182. With Pakistan, an acute political crisis followed the controversial elections of last March. Serious political discord and the threat of renewed violence compelled the armed forces of Pakistan to assume the responsibility for the administration of the country for an interim period. The objective was to restore a climate in which fair and free elections will be held, and thus to reinstate the process of democracy.
183. The election campaign is now in progress in an atmosphere of complete freedom and security. The state of emergency, imposed as long ago as 1971, has recently been lifted. The head of the interim Government, General Mohammad Zia-ul-Haq, has declared and reiterated his firm resolve to transfer power to the elected representatives of the people after the national elections, scheduled for 18 October.

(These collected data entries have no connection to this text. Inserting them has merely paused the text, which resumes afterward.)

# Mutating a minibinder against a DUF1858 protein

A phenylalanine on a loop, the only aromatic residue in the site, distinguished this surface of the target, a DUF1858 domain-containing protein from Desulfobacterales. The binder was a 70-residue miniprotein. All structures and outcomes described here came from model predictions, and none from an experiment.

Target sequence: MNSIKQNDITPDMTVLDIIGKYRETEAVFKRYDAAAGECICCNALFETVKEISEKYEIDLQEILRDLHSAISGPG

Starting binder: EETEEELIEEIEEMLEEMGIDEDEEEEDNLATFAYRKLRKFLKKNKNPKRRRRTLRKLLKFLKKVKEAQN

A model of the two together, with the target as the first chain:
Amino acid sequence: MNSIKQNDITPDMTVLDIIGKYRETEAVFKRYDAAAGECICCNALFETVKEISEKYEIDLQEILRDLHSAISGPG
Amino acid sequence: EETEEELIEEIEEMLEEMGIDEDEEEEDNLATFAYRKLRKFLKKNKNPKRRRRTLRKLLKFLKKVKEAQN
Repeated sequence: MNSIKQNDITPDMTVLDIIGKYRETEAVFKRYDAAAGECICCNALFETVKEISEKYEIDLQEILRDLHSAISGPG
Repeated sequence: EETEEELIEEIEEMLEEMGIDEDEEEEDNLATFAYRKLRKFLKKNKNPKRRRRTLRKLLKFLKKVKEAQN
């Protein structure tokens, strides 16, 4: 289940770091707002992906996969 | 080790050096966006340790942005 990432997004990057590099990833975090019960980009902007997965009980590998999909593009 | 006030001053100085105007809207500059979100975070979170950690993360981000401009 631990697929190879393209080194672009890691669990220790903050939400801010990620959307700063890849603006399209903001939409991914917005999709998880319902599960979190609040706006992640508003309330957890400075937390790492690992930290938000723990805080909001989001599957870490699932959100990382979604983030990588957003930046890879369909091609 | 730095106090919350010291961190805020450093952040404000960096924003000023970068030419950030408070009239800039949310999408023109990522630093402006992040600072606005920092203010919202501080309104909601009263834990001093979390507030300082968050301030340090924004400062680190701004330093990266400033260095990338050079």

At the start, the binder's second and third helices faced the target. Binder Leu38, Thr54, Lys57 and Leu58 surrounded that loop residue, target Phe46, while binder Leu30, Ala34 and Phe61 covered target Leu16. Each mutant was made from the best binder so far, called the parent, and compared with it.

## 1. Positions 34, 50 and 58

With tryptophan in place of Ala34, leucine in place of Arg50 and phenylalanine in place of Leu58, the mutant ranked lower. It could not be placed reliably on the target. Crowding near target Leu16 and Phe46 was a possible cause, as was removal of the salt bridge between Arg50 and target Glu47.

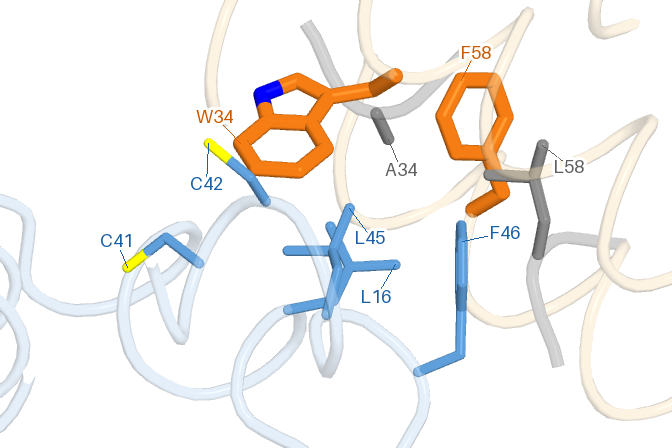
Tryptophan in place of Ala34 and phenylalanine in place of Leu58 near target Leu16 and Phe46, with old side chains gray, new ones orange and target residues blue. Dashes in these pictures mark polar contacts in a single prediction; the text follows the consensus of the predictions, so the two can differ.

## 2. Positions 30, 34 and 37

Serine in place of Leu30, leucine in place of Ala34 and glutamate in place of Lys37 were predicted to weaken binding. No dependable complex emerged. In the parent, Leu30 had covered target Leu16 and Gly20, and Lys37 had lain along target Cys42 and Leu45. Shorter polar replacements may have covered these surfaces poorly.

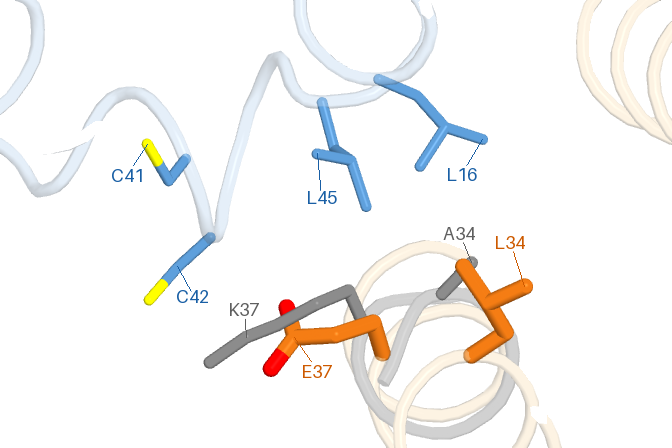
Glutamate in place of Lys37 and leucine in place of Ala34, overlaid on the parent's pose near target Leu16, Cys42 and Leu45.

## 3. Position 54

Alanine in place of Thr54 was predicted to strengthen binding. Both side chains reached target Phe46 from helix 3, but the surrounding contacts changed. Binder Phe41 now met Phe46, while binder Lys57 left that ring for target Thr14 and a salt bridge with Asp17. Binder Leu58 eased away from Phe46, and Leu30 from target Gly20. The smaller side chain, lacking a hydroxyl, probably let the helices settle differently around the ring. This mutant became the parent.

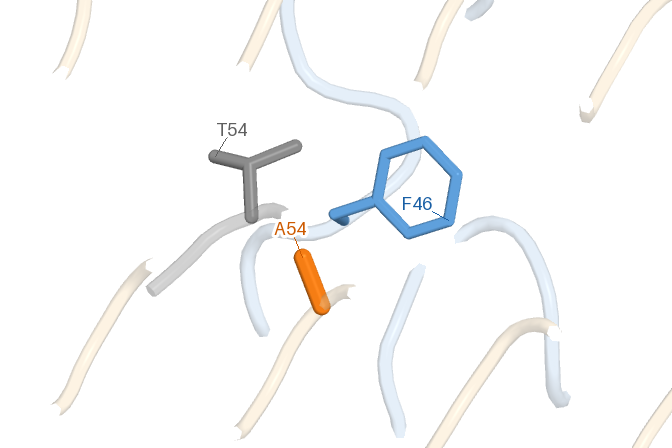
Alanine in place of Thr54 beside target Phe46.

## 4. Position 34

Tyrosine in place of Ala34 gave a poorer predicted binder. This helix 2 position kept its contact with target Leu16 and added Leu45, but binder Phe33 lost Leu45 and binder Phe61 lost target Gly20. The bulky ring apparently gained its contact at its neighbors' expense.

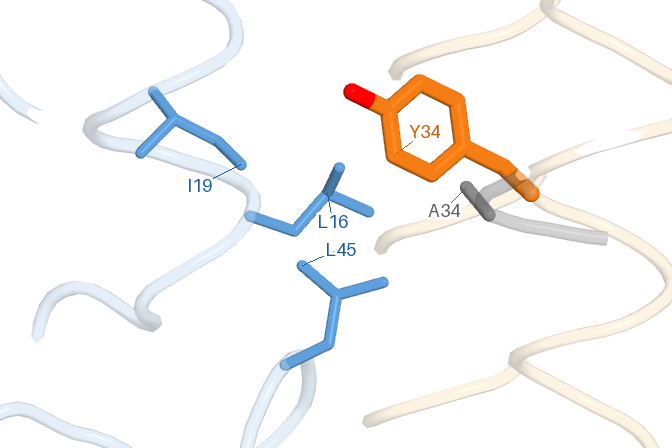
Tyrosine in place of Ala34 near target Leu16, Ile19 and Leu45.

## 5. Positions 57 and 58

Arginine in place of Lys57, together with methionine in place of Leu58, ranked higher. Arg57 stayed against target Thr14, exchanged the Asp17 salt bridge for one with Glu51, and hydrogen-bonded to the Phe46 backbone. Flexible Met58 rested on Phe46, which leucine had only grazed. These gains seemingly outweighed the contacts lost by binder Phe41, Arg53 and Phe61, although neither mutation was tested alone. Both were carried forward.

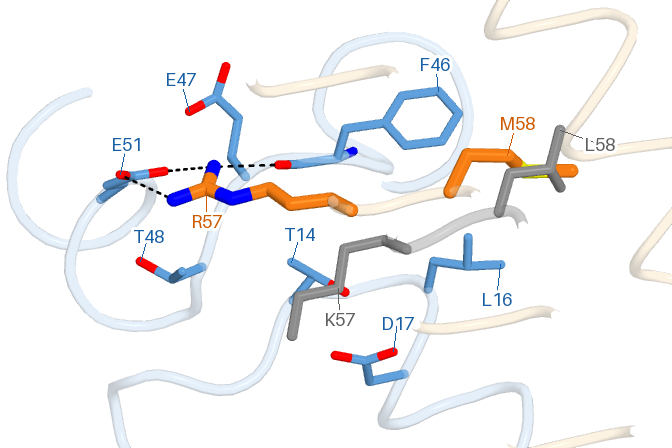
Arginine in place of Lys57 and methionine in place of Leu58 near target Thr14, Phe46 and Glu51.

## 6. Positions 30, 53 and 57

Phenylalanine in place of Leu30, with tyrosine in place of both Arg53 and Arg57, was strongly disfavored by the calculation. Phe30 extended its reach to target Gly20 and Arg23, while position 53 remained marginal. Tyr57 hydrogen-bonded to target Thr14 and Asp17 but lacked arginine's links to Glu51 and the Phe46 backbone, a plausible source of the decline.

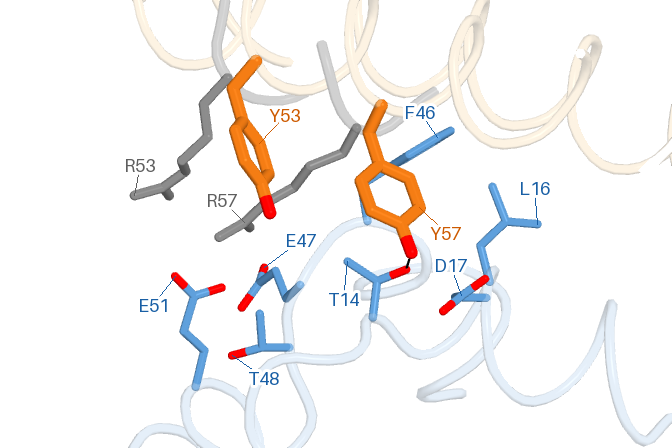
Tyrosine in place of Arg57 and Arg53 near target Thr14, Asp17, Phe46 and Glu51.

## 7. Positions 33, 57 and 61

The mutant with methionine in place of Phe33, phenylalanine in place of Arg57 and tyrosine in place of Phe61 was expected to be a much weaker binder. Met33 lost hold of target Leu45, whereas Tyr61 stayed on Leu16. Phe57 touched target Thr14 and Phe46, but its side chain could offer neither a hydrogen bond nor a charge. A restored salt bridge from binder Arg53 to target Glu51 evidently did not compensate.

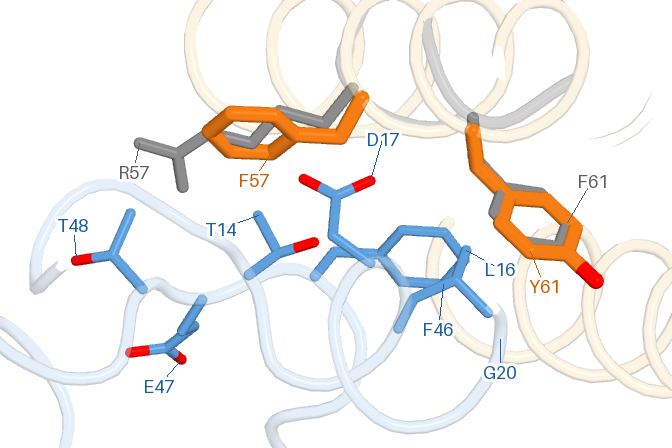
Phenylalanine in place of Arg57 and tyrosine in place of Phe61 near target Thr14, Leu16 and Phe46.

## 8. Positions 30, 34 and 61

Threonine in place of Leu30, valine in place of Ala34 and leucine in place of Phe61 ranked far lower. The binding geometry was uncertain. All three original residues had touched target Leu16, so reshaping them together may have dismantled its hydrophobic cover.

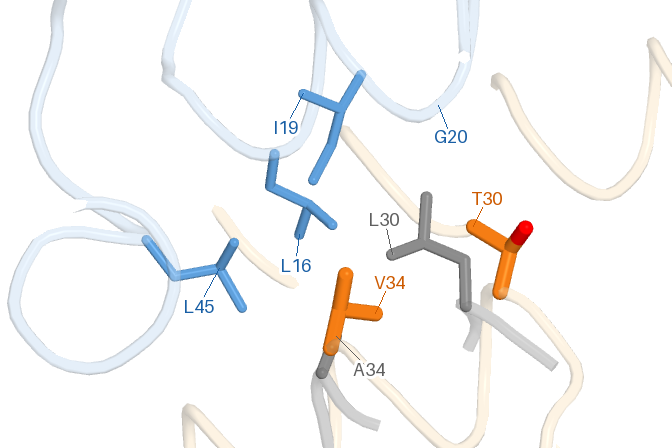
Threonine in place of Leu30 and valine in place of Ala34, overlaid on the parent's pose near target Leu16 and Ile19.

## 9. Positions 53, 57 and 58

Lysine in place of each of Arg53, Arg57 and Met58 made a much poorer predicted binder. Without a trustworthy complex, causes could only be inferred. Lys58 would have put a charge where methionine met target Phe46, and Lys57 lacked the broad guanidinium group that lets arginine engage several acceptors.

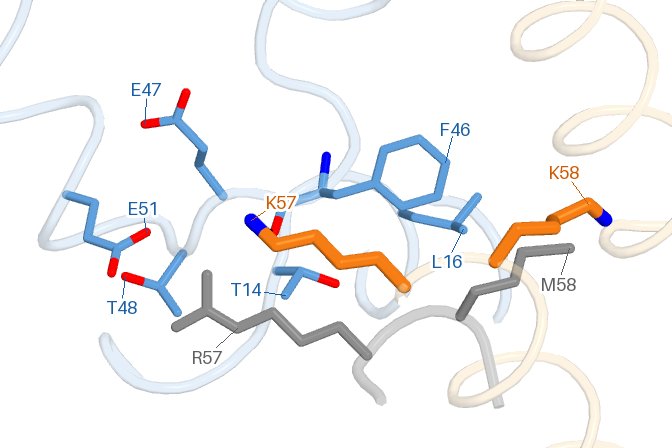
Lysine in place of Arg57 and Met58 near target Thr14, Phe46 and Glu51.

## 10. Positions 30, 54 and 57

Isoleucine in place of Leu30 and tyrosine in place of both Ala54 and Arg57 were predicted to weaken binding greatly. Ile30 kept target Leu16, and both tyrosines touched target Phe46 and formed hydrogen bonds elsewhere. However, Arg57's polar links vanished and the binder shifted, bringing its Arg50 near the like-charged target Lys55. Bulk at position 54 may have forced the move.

184. The internal developments in Pakistan imply no change in our foreign policy, which is based on the purposes and principles of the United Nations Charter and dedicated to the strengthening of mutually advantageous relations with all countries of the world. In its very first policy pronouncement the interim Government affirmed its resolve to abide by all international agreements, commitments and undertakings entered into by predecessor Governments. As in the past, Pakistan continues to attach primary importance to the maintenance and further development of its relations with all the major Powers. And, in conformity with the deepest aspirations of the people of Pakistan, the interim Government is determined further to consolidate and reinforce fraternal ties with Iran, Turkey, the brotherly Arab States and other countries, especially those of the third world.
185. A month ago Pakistan and Bangladesh initiated further steps to reinforce their close ties of faith, culture and a shared history. With Afghanistan we shall continue our endeavours to normalize relations on the basis of the principles of peaceful coexistence and good-neighbourliness.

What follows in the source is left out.